It wasn't really a funeral, although the students billed it as one. It was more like a rebirth the day the Free Academy, founded in 1847, was rechristened in 1866 as the College of the City of New York.
The academy had been founded by Townsend Harris, a wealthy merchant and president of the board of education who recruited Horace Webster, a West Point graduate, to conduct an experiment in higher education. "The experiment is to be tried," Webster said, "whether the children of the people, the children of the whole people, can be educated; and whether an institution of the highest grade can be successfully controlled by the popular will, not by the privileged few." Webster stayed on to become the first president of City College.
It began as an all-male institution but was progressive in other ways, forming an academic senate in 1867 (billed as the first student government in the nation) and abolishing chapel attendance early in the twentieth century to make it more welcoming to non-Christian students. In 1907, after enrollment topped thirty-two thousand, the college moved to what would become a thirty-six-acre verdant neo-Gothic campus designed by George Browne Post. (Satellite campuses would later become Brooklyn and Queens Colleges.) Women were admitted to graduate programs in 1930 and, finally, to the college in 1951.

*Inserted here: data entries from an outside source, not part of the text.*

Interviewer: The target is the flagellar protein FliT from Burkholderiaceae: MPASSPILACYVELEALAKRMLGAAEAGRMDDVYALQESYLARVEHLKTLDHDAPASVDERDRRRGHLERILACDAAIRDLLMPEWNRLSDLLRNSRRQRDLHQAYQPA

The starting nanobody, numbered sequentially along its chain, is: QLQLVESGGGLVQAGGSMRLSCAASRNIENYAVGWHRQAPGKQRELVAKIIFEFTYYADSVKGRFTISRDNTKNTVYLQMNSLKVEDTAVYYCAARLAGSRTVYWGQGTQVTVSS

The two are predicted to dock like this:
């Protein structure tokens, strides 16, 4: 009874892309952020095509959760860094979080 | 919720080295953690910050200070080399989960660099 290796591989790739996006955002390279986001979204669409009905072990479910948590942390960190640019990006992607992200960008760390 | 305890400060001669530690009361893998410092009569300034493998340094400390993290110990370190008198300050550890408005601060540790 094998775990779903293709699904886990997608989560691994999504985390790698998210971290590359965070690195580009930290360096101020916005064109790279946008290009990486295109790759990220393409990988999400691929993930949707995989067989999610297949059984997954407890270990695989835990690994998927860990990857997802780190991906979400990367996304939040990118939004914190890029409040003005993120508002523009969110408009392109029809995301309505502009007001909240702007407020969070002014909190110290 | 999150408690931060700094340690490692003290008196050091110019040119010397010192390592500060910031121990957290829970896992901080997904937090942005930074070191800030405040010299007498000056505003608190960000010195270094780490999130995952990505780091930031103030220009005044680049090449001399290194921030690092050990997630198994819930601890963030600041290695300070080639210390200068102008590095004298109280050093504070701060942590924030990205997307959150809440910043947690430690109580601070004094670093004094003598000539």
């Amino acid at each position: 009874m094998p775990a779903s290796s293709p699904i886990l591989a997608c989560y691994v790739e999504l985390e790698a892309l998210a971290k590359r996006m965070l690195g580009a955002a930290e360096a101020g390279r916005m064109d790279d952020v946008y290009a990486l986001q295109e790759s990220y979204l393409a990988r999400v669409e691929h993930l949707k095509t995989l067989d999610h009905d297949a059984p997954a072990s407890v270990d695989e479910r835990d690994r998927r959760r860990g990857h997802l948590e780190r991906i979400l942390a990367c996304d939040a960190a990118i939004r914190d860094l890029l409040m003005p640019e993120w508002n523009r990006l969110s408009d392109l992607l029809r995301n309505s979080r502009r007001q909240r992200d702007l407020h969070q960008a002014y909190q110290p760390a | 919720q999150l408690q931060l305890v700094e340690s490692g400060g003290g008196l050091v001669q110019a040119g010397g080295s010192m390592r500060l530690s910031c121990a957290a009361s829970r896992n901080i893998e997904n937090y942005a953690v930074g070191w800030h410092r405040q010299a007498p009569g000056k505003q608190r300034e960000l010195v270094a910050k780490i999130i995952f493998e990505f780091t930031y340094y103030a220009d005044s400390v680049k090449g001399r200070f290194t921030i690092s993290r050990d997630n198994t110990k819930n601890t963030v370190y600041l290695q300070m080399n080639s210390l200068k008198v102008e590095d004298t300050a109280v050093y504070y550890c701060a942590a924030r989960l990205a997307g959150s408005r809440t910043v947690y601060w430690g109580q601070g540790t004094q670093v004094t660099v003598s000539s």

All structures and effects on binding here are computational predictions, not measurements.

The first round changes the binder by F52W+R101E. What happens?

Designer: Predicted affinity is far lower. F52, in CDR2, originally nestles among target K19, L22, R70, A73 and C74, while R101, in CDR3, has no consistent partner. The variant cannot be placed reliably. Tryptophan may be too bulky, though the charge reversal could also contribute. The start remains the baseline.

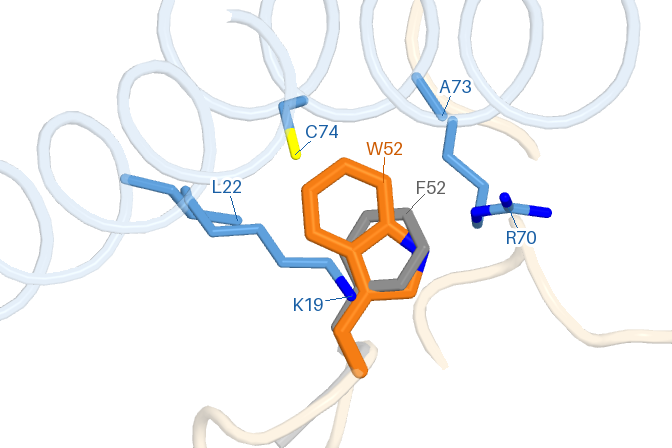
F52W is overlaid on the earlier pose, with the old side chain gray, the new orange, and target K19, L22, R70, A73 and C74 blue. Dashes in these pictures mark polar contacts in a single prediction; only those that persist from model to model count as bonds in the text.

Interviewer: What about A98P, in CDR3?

City became known during the 1920s and '30s as "the poor man's Harvard" because, as the college's official history recalls, "in the years when top-fight private schools were restricted to the children of the Protestant establishment, thousands of brilliant individuals (including Jewish students) attended City College because they had no other option. ... Even today, no other public college has produced as many graduates who went on to win Nobel Prizes; like City students today, they were the children of immigrants and the working class, and often the first of their families to go to college.
In the 1930s the college was a political cauldron dominated by Communists, socialists, Trotskyites, Stalinists, other radicals, and tamer progressives, some of whom would emerge decades later as the lapsed liberals who formed the core of neoconservatism. "The memory of poverty and those tedious subway rides has faded with time, whereas what I now recollect most vividly is the incredible vivacity with which we all confronted the dismal 1930s," wrote one of those old liberals, Irving Kristol, without regrets. "If I left City College with a better education than did many students at other and supposedly better colleges, it was because my involvement in radical politics put me in touch with people and ideas that prompted me to read and think and argue with a furious energy."
The twenty-four institutions of higher learning of the City University of New York constitute the largest public urban university system in the country. City, the founding institution, has been joined by ten senior colleges, seven community colleges, an honors college, and five graduate and professional schools, with a fulltime enrollment of more than 160,000.